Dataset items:
--------
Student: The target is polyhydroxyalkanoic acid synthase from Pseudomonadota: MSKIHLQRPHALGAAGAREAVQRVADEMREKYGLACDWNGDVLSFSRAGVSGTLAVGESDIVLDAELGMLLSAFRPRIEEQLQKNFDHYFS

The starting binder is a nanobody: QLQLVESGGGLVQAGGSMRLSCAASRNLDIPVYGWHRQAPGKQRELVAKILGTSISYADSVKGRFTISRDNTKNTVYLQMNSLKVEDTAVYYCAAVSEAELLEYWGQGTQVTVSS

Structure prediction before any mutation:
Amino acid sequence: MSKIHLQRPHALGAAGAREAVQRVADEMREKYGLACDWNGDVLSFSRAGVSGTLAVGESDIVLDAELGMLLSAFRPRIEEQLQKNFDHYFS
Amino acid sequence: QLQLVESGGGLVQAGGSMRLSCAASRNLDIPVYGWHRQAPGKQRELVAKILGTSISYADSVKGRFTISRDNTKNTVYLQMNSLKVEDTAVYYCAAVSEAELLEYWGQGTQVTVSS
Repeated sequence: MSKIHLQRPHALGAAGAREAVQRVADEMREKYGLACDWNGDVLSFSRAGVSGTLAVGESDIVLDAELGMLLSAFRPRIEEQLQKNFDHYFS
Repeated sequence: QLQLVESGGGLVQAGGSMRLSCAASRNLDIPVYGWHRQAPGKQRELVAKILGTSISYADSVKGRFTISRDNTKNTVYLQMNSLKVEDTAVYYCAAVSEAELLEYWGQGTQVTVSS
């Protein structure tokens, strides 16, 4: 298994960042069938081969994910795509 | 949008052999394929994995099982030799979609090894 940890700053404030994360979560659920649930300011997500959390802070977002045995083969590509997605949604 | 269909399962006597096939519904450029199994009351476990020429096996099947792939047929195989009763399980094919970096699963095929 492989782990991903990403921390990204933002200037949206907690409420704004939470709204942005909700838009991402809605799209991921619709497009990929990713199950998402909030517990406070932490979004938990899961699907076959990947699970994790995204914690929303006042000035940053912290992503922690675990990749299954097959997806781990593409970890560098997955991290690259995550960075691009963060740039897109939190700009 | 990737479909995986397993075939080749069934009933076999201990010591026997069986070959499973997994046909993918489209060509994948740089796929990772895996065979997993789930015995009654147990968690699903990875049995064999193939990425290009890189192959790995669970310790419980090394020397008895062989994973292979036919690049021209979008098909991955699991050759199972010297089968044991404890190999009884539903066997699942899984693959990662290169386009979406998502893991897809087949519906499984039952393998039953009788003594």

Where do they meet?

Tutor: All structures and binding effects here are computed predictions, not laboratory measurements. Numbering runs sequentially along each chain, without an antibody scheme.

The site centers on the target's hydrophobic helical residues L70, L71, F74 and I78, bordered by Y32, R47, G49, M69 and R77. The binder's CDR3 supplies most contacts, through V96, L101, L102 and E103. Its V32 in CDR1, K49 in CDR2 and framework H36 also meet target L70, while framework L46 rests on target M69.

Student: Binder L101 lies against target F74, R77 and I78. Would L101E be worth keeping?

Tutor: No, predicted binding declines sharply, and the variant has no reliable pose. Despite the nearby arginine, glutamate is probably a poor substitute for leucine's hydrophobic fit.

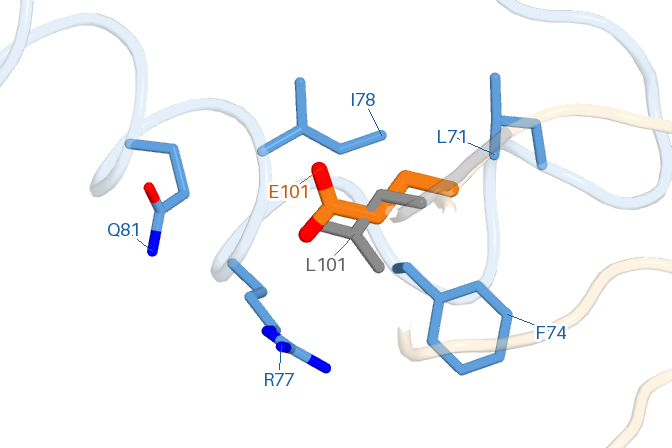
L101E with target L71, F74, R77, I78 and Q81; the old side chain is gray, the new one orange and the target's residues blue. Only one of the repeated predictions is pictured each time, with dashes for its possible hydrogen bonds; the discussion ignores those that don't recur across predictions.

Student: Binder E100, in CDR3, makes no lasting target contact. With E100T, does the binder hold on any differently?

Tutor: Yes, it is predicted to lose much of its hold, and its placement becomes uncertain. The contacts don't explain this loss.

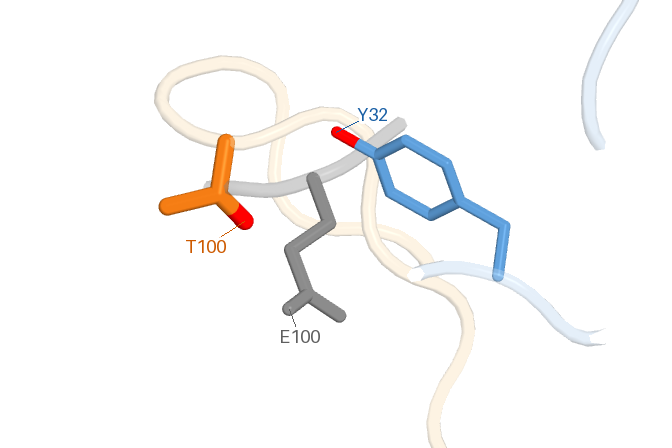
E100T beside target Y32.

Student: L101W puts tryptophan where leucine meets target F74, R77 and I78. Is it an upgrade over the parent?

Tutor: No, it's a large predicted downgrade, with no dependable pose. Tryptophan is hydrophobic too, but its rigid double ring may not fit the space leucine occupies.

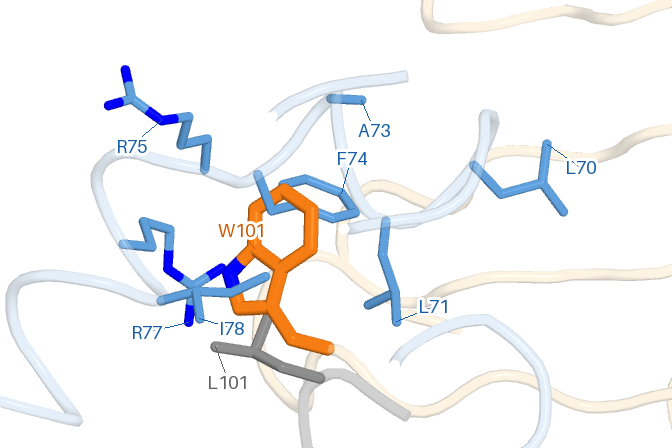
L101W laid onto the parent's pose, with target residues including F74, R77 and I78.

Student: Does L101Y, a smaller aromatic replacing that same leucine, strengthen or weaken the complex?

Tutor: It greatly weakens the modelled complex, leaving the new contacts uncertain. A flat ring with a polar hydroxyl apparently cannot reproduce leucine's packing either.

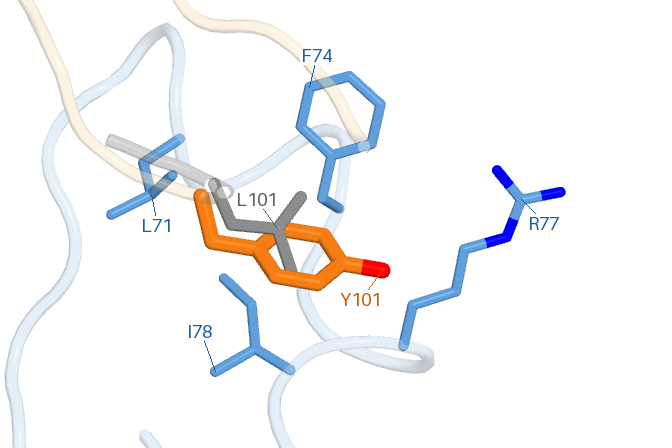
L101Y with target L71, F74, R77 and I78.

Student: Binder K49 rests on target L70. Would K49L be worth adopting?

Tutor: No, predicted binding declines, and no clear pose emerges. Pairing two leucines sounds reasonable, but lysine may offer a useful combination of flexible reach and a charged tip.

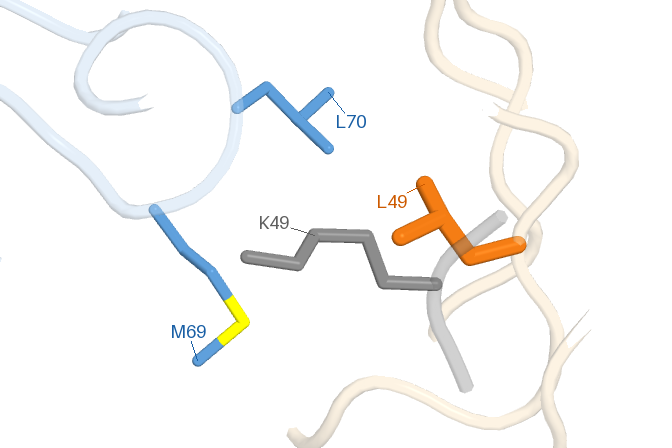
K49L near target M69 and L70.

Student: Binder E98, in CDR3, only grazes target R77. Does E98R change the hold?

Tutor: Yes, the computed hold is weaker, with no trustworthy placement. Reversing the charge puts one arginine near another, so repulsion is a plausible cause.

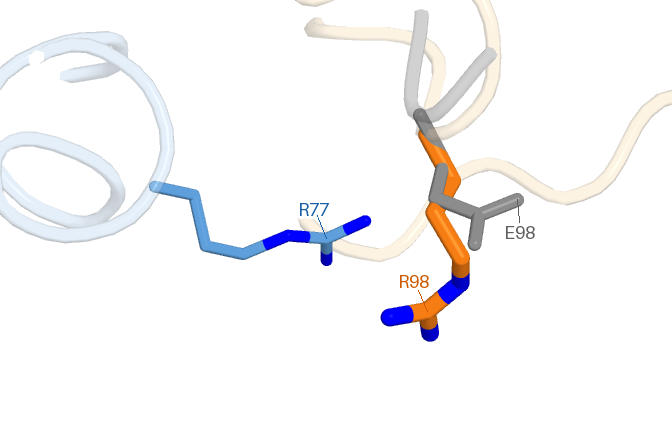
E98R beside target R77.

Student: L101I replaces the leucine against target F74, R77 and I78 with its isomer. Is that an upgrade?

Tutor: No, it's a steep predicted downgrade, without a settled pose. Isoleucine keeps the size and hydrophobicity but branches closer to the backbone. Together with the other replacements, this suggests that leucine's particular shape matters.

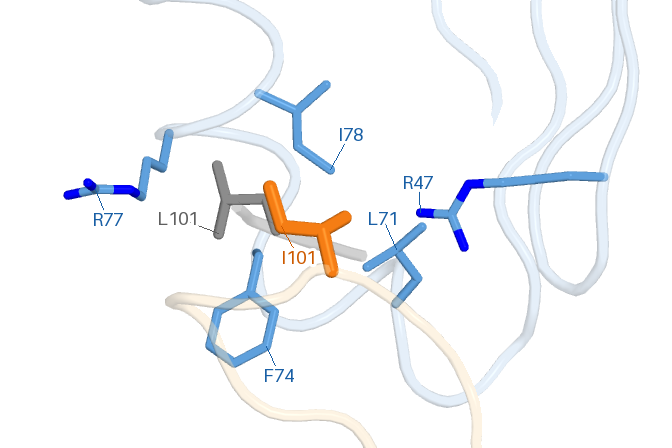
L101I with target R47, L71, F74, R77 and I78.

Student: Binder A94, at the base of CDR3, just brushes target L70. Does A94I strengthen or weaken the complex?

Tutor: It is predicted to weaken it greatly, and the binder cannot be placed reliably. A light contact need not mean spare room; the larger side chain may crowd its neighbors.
--------
*Action item:* Omit the pictures and write out the lines above from the one with "L101W laid onto" through the last, unchanged.

*Exercise answer:*
L101W laid onto the parent's pose, with target residues including F74, R77 and I78.

Student: Does L101Y, a smaller aromatic replacing that same leucine, strengthen or weaken the complex?

Tutor: It greatly weakens the modelled complex, leaving the new contacts uncertain. A flat ring with a polar hydroxyl apparently cannot reproduce leucine's packing either.

L101Y with target L71, F74, R77 and I78.

Student: Binder K49 rests on target L70. Would K49L be worth adopting?

Tutor: No, predicted binding declines, and no clear pose emerges. Pairing two leucines sounds reasonable, but lysine may offer a useful combination of flexible reach and a charged tip.

K49L near target M69 and L70.

Student: Binder E98, in CDR3, only grazes target R77. Does E98R change the hold?

Tutor: Yes, the computed hold is weaker, with no trustworthy placement. Reversing the charge puts one arginine near another, so repulsion is a plausible cause.

E98R beside target R77.

Student: L101I replaces the leucine against target F74, R77 and I78 with its isomer. Is that an upgrade?

Tutor: No, it's a steep predicted downgrade, without a settled pose. Isoleucine keeps the size and hydrophobicity but branches closer to the backbone. Together with the other replacements, this suggests that leucine's particular shape matters.

L101I with target R47, L71, F74, R77 and I78.

Student: Binder A94, at the base of CDR3, just brushes target L70. Does A94I strengthen or weaken the complex?

Tutor: It is predicted to weaken it greatly, and the binder cannot be placed reliably. A light contact need not mean spare room; the larger side chain may crowd its neighbors.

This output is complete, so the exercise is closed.